- TASK TO COMPLETE -
When you set down the entries, keep every word exactly as it is but drop the pictures.

╭─ DATA

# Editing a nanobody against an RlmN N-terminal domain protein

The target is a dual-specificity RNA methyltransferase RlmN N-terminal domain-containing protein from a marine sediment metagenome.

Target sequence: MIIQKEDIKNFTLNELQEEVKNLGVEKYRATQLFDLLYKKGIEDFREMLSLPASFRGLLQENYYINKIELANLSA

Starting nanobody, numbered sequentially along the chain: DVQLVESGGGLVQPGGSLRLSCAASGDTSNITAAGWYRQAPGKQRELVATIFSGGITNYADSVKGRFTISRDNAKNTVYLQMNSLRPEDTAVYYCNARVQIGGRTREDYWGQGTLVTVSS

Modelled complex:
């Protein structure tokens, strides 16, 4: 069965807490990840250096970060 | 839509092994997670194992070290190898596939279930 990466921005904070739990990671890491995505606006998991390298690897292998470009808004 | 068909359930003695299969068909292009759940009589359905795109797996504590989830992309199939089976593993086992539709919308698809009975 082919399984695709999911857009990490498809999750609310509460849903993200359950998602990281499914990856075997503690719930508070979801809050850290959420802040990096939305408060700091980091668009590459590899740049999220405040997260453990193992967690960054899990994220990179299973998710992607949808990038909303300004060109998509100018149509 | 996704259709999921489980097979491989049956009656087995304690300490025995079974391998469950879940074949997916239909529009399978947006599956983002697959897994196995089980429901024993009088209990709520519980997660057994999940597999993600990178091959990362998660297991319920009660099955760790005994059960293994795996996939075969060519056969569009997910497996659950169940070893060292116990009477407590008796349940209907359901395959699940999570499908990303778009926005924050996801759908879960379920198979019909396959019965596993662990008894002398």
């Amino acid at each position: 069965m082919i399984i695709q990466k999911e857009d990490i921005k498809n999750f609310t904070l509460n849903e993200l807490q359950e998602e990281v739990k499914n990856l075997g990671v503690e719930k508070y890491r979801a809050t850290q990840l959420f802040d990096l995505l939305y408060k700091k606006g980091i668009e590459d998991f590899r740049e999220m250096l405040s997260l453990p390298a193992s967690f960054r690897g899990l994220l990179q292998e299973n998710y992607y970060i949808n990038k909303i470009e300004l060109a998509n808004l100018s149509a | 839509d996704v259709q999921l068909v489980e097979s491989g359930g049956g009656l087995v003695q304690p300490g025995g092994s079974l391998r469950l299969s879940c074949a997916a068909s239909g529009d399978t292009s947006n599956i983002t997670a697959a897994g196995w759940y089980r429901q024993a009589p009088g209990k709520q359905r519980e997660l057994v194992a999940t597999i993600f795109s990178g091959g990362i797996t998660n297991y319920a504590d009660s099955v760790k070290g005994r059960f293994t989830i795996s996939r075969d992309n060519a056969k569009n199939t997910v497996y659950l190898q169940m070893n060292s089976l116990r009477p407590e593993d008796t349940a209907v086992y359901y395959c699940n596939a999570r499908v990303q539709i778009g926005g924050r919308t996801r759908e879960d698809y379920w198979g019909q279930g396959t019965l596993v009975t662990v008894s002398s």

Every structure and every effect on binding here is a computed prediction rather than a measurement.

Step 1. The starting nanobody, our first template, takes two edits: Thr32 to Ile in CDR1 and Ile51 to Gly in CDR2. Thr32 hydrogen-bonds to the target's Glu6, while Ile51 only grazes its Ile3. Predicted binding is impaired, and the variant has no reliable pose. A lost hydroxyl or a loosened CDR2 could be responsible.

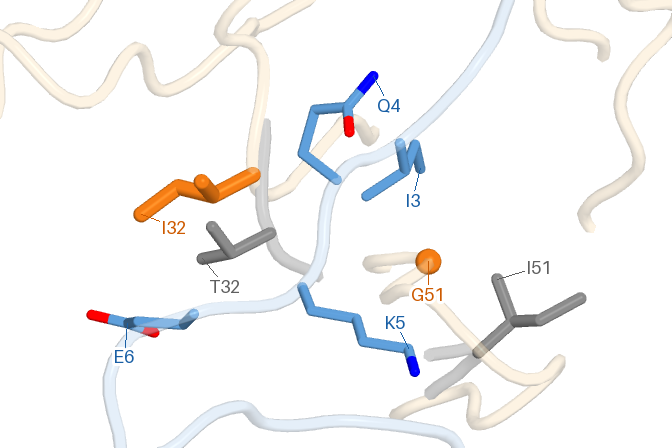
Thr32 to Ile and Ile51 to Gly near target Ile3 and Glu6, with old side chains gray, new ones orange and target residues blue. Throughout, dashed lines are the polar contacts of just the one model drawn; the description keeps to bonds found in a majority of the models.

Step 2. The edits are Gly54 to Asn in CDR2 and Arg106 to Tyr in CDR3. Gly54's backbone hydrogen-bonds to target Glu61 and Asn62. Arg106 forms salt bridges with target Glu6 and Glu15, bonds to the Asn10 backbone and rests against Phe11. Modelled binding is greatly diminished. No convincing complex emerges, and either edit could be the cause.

╰─

- TASK SOLUTION -
# Editing a nanobody against an RlmN N-terminal domain protein

The target is a dual-specificity RNA methyltransferase RlmN N-terminal domain-containing protein from a marine sediment metagenome.

Target sequence: MIIQKEDIKNFTLNELQEEVKNLGVEKYRATQLFDLLYKKGIEDFREMLSLPASFRGLLQENYYINKIELANLSA

Starting nanobody, numbered sequentially along the chain: DVQLVESGGGLVQPGGSLRLSCAASGDTSNITAAGWYRQAPGKQRELVATIFSGGITNYADSVKGRFTISRDNAKNTVYLQMNSLRPEDTAVYYCNARVQIGGRTREDYWGQGTLVTVSS

Modelled complex:
């Protein structure tokens, strides 16, 4: 069965807490990840250096970060 | 839509092994997670194992070290190898596939279930 990466921005904070739990990671890491995505606006998991390298690897292998470009808004 | 068909359930003695299969068909292009759940009589359905795109797996504590989830992309199939089976593993086992539709919308698809009975 082919399984695709999911857009990490498809999750609310509460849903993200359950998602990281499914990856075997503690719930508070979801809050850290959420802040990096939305408060700091980091668009590459590899740049999220405040997260453990193992967690960054899990994220990179299973998710992607949808990038909303300004060109998509100018149509 | 996704259709999921489980097979491989049956009656087995304690300490025995079974391998469950879940074949997916239909529009399978947006599956983002697959897994196995089980429901024993009088209990709520519980997660057994999940597999993600990178091959990362998660297991319920009660099955760790005994059960293994795996996939075969060519056969569009997910497996659950169940070893060292116990009477407590008796349940209907359901395959699940999570499908990303778009926005924050996801759908879960379920198979019909396959019965596993662990008894002398």
């Amino acid at each position: 069965m082919i399984i695709q990466k999911e857009d990490i921005k498809n999750f609310t904070l509460n849903e993200l807490q359950e998602e990281v739990k499914n990856l075997g990671v503690e719930k508070y890491r979801a809050t850290q990840l959420f802040d990096l995505l939305y408060k700091k606006g980091i668009e590459d998991f590899r740049e999220m250096l405040s997260l453990p390298a193992s967690f960054r690897g899990l994220l990179q292998e299973n998710y992607y970060i949808n990038k909303i470009e300004l060109a998509n808004l100018s149509a | 839509d996704v259709q999921l068909v489980e097979s491989g359930g049956g009656l087995v003695q304690p300490g025995g092994s079974l391998r469950l299969s879940c074949a997916a068909s239909g529009d399978t292009s947006n599956i983002t997670a697959a897994g196995w759940y089980r429901q024993a009589p009088g209990k709520q359905r519980e997660l057994v194992a999940t597999i993600f795109s990178g091959g990362i797996t998660n297991y319920a504590d009660s099955v760790k070290g005994r059960f293994t989830i795996s996939r075969d992309n060519a056969k569009n199939t997910v497996y659950l190898q169940m070893n060292s089976l116990r009477p407590e593993d008796t349940a209907v086992y359901y395959c699940n596939a999570r499908v990303q539709i778009g926005g924050r919308t996801r759908e879960d698809y379920w198979g019909q279930g396959t019965l596993v009975t662990v008894s002398s």

Every structure and every effect on binding here is a computed prediction rather than a measurement.

Step 1. The starting nanobody, our first template, takes two edits: Thr32 to Ile in CDR1 and Ile51 to Gly in CDR2. Thr32 hydrogen-bonds to the target's Glu6, while Ile51 only grazes its Ile3. Predicted binding is impaired, and the variant has no reliable pose. A lost hydroxyl or a loosened CDR2 could be responsible.

Thr32 to Ile and Ile51 to Gly near target Ile3 and Glu6, with old side chains gray, new ones orange and target residues blue. Throughout, dashed lines are the polar contacts of just the one model drawn; the description keeps to bonds found in a majority of the models.

Step 2. The edits are Gly54 to Asn in CDR2 and Arg106 to Tyr in CDR3. Gly54's backbone hydrogen-bonds to target Glu61 and Asn62. Arg106 forms salt bridges with target Glu6 and Glu15, bonds to the Asn10 backbone and rests against Phe11. Modelled binding is greatly diminished. No convincing complex emerges, and either edit could be the cause.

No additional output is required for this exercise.